On al larger scale this has some interesting consequences: if you know what to do (if you have read and understood the first 70 pages of Martin Fowler's Refactoring), refactoring a large amount of crappy code is a lot easier that you might think, so its worth doing it in many more situations. To be effective you must anyway be confident on your team OOP capabilities, and on their IDE power user skills, being the former much more important - and harder to achieve - than the latter.

Sunday, June 17, 2007

Things they wouldn't teach you of in college - Part 2

In my previous post, I focused on some of the scope differences between software project assignment in the university, and real world projects, Pointing out that there is no maintenance phase. Well, it ca be if you fail the exam and have to evolve your personal assignment, ....but don't take it as an advice.

You are not alone
Well, time is not the greatest scope limitation you have to cross: being in a team can be far more challenging. One of the first thing you'll have to learn is sharing your code with your team, a practice which involves knowledge of SCM tools mechanics (first encounter with a CVS, Subversion or VSS is often a sort of initiation ceremony) and of the group mechanics as well. Something like "who breaks the build takes the blame" or "the last one to commit gets the conflict", but it's just the fact that the team as a whole carrying on the burden of the whole development. So you need coordination, and you need to agree with your teammates on the borders of your own activity.
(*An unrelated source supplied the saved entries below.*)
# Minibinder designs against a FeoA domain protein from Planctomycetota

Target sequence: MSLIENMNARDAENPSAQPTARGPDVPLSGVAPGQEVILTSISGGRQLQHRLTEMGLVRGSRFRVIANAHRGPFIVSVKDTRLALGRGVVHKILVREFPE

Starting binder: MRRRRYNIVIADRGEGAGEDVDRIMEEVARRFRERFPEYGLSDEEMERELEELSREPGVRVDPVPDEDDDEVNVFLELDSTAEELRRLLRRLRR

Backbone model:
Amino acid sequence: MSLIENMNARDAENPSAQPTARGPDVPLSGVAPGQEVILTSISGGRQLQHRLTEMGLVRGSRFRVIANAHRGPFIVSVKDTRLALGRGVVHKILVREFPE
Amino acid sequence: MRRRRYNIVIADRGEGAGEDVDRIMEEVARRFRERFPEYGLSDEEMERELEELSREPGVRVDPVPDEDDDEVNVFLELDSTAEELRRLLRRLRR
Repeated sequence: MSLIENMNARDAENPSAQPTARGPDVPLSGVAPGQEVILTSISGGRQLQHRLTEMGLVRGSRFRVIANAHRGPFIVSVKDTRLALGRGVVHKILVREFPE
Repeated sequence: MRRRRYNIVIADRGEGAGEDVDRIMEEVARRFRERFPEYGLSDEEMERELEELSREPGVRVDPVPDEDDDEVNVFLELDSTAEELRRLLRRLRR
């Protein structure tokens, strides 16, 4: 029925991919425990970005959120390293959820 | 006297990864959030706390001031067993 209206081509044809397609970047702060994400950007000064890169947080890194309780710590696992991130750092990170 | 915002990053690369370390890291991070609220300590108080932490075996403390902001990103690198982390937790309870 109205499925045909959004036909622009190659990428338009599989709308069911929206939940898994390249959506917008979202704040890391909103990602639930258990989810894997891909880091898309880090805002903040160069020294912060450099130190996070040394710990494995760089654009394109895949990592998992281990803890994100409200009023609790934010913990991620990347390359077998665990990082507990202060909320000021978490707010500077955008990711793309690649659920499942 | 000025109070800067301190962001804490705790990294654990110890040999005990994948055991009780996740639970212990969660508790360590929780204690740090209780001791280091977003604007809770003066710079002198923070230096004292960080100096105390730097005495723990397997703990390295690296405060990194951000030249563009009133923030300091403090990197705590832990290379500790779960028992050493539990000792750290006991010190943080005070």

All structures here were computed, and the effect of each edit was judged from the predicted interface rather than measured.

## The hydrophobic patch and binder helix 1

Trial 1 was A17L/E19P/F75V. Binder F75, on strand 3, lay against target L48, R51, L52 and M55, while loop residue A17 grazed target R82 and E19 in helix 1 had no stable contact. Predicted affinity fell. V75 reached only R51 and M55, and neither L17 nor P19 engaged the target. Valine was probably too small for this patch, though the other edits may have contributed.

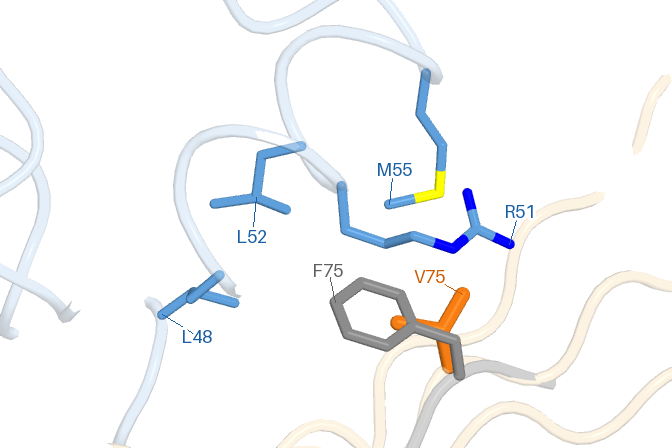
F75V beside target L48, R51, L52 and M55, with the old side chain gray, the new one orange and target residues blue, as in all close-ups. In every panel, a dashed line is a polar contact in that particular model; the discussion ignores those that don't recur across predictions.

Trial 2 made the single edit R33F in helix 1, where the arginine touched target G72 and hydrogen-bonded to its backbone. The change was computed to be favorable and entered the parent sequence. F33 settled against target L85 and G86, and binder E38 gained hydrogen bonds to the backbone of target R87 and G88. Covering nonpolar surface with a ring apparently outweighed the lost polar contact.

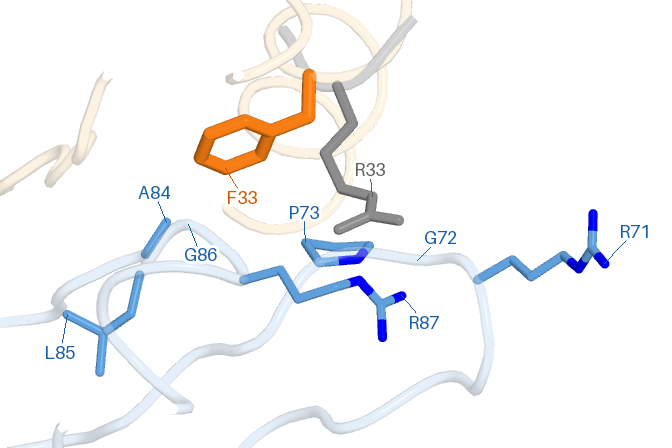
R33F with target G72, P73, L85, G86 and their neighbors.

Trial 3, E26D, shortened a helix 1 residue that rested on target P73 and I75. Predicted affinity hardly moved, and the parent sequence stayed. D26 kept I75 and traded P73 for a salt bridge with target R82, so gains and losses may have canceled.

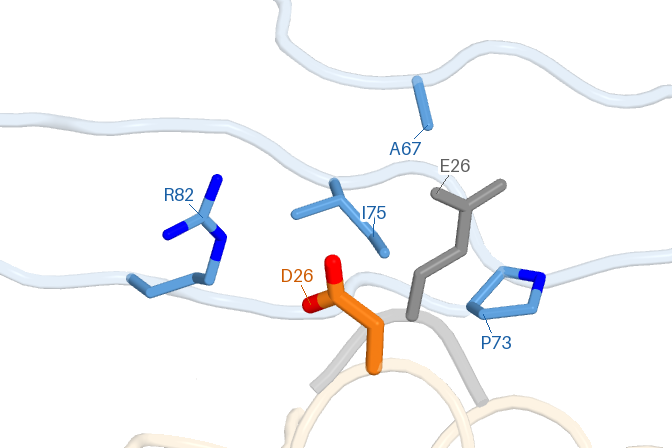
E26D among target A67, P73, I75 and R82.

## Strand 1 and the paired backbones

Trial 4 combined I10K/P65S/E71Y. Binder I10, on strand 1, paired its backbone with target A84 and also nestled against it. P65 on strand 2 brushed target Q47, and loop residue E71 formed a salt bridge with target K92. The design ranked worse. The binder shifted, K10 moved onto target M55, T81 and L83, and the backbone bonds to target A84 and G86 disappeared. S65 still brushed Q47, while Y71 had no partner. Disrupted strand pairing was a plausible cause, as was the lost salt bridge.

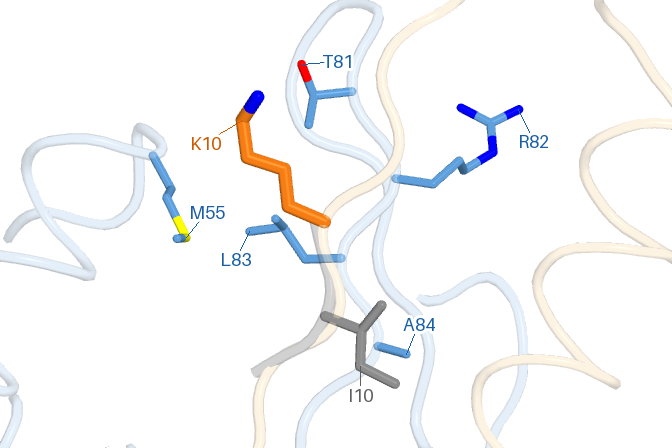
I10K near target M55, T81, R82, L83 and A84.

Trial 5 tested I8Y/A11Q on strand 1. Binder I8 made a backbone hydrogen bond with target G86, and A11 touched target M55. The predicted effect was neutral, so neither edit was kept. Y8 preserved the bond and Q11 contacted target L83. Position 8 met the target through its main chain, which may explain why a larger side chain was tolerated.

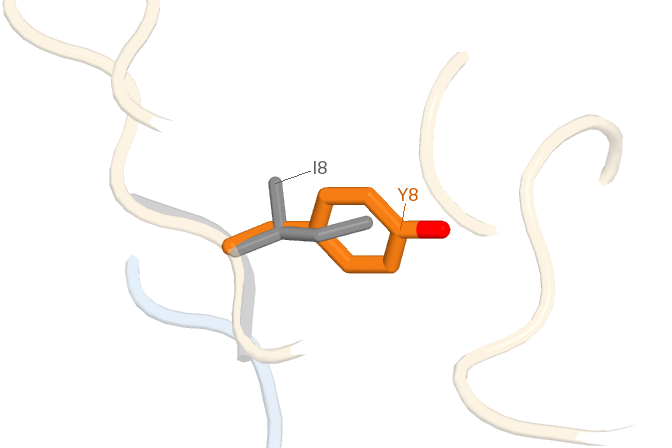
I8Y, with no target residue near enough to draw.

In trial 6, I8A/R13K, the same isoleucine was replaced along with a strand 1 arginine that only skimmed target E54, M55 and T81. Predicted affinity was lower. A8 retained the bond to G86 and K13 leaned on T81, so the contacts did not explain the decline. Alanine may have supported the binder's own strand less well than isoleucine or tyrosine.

Sharing the code also shows the symptoms of the "it works here!" syndrome, making it clear that you can't rely on your IDE (or on your memory) anymore, but you need more specific tools such as Ant or Maven to carry on the build process. The notion of repeatability, platform independence, environments and so on (have you ever heard the term "production environment" while at the university? I didn't).
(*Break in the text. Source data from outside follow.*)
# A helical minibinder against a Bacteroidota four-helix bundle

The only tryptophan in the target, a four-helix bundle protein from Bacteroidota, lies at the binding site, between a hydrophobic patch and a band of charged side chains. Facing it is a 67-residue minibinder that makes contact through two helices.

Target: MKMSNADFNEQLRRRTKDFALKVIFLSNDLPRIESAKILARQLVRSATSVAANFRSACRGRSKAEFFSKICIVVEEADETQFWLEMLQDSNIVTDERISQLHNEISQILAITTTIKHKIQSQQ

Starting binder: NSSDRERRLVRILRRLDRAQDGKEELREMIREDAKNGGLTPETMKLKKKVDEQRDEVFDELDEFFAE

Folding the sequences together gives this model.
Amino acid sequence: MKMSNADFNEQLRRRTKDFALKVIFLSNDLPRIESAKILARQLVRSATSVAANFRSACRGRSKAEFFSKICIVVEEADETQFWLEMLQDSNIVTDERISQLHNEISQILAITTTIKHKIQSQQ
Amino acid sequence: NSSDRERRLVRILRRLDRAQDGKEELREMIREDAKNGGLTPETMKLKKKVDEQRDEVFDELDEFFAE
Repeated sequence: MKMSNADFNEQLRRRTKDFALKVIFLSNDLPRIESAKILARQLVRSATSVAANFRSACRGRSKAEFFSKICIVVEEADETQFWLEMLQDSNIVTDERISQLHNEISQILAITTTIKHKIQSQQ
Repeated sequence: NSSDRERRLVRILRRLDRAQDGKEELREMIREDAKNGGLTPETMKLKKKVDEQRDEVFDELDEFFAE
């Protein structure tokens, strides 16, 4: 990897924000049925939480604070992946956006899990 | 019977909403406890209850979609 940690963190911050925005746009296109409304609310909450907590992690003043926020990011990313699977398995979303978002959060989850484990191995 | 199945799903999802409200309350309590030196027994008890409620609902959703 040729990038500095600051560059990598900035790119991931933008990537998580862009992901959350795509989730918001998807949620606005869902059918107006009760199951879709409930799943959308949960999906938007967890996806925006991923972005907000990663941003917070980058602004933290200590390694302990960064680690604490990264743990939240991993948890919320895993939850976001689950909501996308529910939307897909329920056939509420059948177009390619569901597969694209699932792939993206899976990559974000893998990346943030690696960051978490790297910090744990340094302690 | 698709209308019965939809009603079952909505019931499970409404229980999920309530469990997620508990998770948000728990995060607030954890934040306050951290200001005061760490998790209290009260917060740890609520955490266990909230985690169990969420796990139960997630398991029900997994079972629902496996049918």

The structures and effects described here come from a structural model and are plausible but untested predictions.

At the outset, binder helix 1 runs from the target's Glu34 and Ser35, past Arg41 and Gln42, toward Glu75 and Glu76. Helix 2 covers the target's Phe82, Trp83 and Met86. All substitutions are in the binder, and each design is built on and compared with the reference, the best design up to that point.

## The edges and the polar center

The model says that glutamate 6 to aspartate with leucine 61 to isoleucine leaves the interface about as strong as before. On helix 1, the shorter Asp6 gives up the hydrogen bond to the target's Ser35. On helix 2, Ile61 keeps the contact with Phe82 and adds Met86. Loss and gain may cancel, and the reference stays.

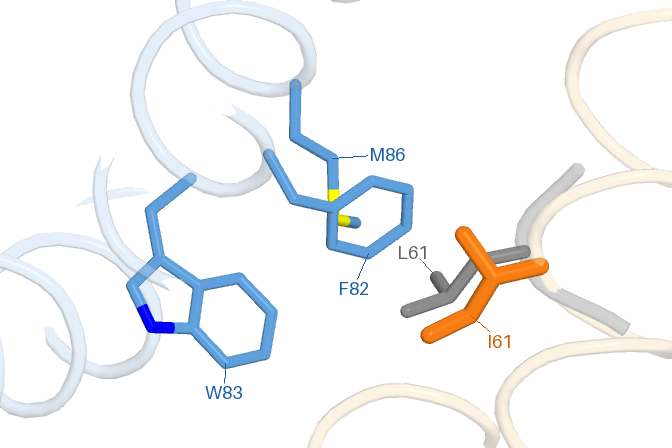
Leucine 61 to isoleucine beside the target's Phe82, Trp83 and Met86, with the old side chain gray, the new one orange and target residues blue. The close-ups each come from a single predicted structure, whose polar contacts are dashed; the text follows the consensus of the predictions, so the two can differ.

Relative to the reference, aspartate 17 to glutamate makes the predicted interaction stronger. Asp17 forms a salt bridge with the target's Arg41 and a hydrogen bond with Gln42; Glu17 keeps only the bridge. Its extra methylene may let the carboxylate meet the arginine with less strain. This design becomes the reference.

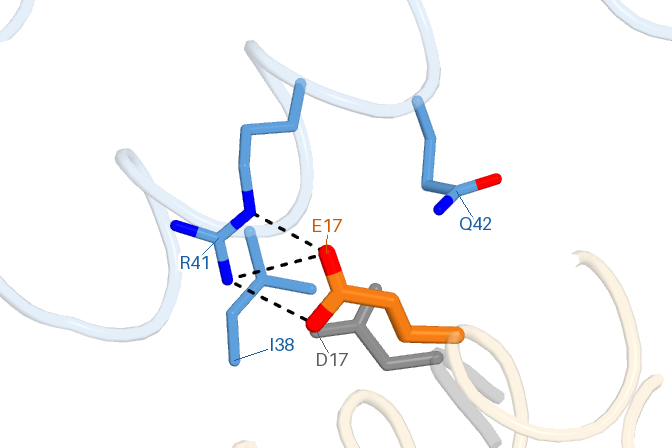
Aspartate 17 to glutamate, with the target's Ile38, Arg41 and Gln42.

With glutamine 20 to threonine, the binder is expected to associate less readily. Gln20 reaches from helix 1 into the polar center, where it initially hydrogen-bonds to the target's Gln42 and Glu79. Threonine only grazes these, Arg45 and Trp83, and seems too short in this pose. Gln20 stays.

A more subtle question is related to the notion of good code. Writing code just for yourself is close being an onanistic practice: good code is something somebody else finds useful. Which means that:
  1. it works
  2. easily
  3. understandably
Code must work. This might sound trivial, but the point is that code should do what is expected to do. Expectations, unfortunately, could be quite non deterministic if left alone. So you gotta get a grip on what people expects your software to do, and to the average developer's expectation, which leads basically to one word (and one adjective): good documentation.

Documentation can make a lot on ease of use, but doesn't address point 2 completely. Software must be easy to use: doesn't matter if steps from 1 to 17 are thoroughly documented in MyFabulousPieceOfSoftware.howto, if you can achieve the same result in 3 steps, or one. The two things come together: as Vincent Massol points out in an old post about documentation driven development, documentation could be a good test for code and an inspiration for refactoring. If documenting takes too much it's probably because interfaces are far too complicated, or are not placed at the right level of abstraction. It's too easy to mess with interfaces and method signatures when we design both the client and the server class, for example 'cause we are stuck in the mud doing it, but we forget that we don't want classes that call our methods to be stuck in the same complexity that we are.

Understandability of the code refers to the internal mechanics of our systems. And to the beauty of the design. This is a tough lesson: a clean model is potentially useless if nobody else can understand it. It will lead to a cathedral in the desert, or - worse - to the code equivalent of a ghost town. Even if you are the best OO designer around, you can't write code that nobody else can maintain. Elegance in software can have dreadful effects, if nobody but you can appreciate it. Don't get me wrong, clean elegant software it's most of the time better than spaghetti code, but in a team, design elegance must stabilize on a level that can be reachable by a large enough number of teammates. To achieve this you can lower down your expectations, or raise team modeling skills. I tend to favor the second option as much as I can.